Not being a Castle set collector, however, I considered creating a men vs. monsters or Pirates vs. Imperial Guards sort of set. Knights didn't have to ride horses necessarily. Islanders on alligators could act as knights for example, or wizards on dragons, or men in cars... The possibilities seemed endless. In the end I decided to stay traditional for my first attempt.
I had a lot of shopping to do. I tried to find sets on sale, always keeping an eye out for the specific pieces I needed. I think I bought eight polybag sets for $1.50 each for the black pawns. But by the end it was a fairly expensive project.
I started out thinking I would have a board made up of 4x4 flat plates, black and white. I soon found out that there was no way I would be able to afford all those plates. So I went for a "raised" effect instead, using full height bricks. The decision to go blue and red rather than black and white came as I realized that the figures themselves would be predominantly black and white and I wanted them to "pop" off the board. I made the final squares 6x6 so that I'd be able to use LEGO horses for the knights. I added a yellow border for color balance and... bingo! It just fit on a large grey baseplate.

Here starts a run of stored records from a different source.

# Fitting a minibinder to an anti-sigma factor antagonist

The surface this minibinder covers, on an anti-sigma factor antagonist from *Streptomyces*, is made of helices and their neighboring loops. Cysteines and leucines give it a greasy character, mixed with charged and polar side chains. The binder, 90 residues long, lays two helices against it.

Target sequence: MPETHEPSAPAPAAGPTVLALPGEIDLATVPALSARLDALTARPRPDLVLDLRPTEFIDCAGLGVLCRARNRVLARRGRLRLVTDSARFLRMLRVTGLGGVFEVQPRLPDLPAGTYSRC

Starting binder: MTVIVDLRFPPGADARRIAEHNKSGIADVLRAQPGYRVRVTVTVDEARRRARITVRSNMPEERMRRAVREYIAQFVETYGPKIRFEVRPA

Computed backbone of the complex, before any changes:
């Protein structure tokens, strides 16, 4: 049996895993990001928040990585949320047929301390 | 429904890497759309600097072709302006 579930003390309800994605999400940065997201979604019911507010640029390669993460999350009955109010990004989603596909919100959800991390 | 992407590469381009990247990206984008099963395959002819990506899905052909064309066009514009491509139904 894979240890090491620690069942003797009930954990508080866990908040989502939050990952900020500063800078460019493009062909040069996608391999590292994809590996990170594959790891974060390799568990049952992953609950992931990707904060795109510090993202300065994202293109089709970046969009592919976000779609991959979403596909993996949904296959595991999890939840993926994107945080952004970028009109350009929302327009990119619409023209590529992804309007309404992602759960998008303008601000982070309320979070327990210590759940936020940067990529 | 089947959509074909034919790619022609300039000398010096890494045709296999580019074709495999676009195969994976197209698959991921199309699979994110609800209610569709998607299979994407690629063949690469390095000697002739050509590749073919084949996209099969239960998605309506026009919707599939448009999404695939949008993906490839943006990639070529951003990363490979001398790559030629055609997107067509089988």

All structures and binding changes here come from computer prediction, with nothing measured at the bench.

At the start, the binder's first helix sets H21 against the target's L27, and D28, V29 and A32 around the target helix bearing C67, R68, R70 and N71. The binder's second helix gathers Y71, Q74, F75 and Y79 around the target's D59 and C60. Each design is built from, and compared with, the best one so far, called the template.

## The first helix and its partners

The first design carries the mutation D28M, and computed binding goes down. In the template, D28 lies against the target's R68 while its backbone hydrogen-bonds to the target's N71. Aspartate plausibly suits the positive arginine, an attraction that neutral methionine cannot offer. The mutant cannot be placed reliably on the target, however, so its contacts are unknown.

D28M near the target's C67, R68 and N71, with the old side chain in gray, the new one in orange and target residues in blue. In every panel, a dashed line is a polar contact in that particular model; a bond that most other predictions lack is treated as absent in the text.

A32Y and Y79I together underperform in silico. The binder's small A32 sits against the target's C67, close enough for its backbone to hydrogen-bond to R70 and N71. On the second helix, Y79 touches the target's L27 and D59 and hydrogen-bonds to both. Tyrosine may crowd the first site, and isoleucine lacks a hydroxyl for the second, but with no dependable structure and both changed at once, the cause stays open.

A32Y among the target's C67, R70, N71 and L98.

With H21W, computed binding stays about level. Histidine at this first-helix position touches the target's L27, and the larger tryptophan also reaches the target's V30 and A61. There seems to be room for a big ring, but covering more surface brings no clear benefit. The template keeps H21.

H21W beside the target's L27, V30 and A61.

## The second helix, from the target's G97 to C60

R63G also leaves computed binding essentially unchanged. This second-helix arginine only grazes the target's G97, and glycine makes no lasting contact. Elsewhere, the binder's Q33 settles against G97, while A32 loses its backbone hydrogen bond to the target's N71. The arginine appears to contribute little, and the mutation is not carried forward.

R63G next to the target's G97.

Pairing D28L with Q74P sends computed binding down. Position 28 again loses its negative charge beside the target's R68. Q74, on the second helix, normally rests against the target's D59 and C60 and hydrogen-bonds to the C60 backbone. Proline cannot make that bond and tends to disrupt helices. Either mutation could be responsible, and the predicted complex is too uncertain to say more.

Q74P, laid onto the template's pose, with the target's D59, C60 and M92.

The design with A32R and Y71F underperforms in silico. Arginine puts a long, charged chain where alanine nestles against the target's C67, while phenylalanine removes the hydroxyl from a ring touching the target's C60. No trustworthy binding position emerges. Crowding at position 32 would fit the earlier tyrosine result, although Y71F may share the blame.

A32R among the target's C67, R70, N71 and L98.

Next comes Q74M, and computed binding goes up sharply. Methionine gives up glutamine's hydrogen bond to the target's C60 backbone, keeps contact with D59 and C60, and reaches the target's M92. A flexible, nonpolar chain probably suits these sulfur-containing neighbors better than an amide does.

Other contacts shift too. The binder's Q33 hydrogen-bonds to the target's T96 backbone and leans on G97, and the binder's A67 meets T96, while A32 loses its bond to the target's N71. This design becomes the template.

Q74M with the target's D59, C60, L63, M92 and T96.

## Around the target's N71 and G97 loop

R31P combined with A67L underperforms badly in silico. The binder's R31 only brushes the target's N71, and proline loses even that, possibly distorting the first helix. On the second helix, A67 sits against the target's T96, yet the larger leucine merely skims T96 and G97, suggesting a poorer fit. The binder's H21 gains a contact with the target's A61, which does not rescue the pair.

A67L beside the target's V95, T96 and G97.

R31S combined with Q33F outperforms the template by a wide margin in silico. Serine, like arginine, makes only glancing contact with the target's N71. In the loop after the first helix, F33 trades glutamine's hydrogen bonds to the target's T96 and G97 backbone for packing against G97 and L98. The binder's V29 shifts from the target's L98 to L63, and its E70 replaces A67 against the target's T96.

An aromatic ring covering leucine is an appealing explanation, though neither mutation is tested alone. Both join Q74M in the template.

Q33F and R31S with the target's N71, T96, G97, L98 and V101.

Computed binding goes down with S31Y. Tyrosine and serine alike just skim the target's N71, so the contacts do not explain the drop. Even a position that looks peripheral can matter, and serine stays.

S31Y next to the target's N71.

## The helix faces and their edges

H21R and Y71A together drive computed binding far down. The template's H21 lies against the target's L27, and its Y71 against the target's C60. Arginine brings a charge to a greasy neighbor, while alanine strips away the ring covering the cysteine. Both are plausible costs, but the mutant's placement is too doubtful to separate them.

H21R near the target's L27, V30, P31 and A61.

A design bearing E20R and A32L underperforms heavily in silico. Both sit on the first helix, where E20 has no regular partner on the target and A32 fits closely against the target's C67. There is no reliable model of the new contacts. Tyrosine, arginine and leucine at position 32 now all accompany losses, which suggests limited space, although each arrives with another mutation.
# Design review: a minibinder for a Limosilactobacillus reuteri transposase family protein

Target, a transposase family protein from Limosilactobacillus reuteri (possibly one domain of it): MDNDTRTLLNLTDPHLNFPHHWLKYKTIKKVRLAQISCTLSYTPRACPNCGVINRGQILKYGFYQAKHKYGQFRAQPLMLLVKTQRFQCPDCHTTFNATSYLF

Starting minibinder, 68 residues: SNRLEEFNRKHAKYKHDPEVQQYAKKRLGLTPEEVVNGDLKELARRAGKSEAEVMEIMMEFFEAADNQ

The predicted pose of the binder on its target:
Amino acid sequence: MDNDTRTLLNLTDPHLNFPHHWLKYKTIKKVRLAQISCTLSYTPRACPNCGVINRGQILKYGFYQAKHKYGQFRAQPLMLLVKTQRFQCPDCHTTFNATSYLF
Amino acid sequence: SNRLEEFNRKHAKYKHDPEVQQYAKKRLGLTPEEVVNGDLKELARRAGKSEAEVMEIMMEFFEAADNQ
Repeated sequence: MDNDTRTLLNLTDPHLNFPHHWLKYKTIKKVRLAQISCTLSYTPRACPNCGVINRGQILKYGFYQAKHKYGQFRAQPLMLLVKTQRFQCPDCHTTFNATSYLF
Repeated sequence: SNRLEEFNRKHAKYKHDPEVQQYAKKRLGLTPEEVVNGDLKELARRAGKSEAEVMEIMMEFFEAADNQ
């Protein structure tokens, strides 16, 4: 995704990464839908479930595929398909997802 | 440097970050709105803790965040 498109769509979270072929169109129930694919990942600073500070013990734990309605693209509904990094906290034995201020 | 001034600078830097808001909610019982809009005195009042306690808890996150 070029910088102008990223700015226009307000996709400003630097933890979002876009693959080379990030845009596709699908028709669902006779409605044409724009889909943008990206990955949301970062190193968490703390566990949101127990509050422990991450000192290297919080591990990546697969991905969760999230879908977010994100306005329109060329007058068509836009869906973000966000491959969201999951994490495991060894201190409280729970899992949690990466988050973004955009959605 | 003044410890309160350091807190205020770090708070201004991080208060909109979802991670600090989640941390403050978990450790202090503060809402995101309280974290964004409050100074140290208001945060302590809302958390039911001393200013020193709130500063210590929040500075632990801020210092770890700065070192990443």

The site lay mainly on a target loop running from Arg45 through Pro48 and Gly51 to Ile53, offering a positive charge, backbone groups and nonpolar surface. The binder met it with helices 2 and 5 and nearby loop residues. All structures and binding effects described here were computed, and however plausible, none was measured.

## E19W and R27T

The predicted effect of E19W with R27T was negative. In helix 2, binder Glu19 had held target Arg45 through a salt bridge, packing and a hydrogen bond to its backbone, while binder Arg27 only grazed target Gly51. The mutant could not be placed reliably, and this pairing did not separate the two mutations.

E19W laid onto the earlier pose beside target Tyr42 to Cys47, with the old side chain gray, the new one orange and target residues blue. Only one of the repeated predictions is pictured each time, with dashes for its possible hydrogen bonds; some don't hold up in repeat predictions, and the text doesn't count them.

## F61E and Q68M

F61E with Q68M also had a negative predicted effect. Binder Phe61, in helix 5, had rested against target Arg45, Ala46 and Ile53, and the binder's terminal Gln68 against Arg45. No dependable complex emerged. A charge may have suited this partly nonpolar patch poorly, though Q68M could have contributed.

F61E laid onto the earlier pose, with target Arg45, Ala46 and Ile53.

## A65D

One side of figures uses a white and red color scheme, and the other uses mostly black and blue. The white side appears to have a larger budget for outfitting their crew, many of which happen to have red hair. The black side looks a bit scruffier with their stubble, black hair, and unsaddled horses. Bishops were a problem at first. I couldn't think of a good way to create a religious figure, so I instead opted for magical wizards and undead skeletons.
Close examination reveals details such as treasure chests in the black castles, a white queen who seems friendly enough but hides a knife behind her back, and pieces who differ for right and left positions.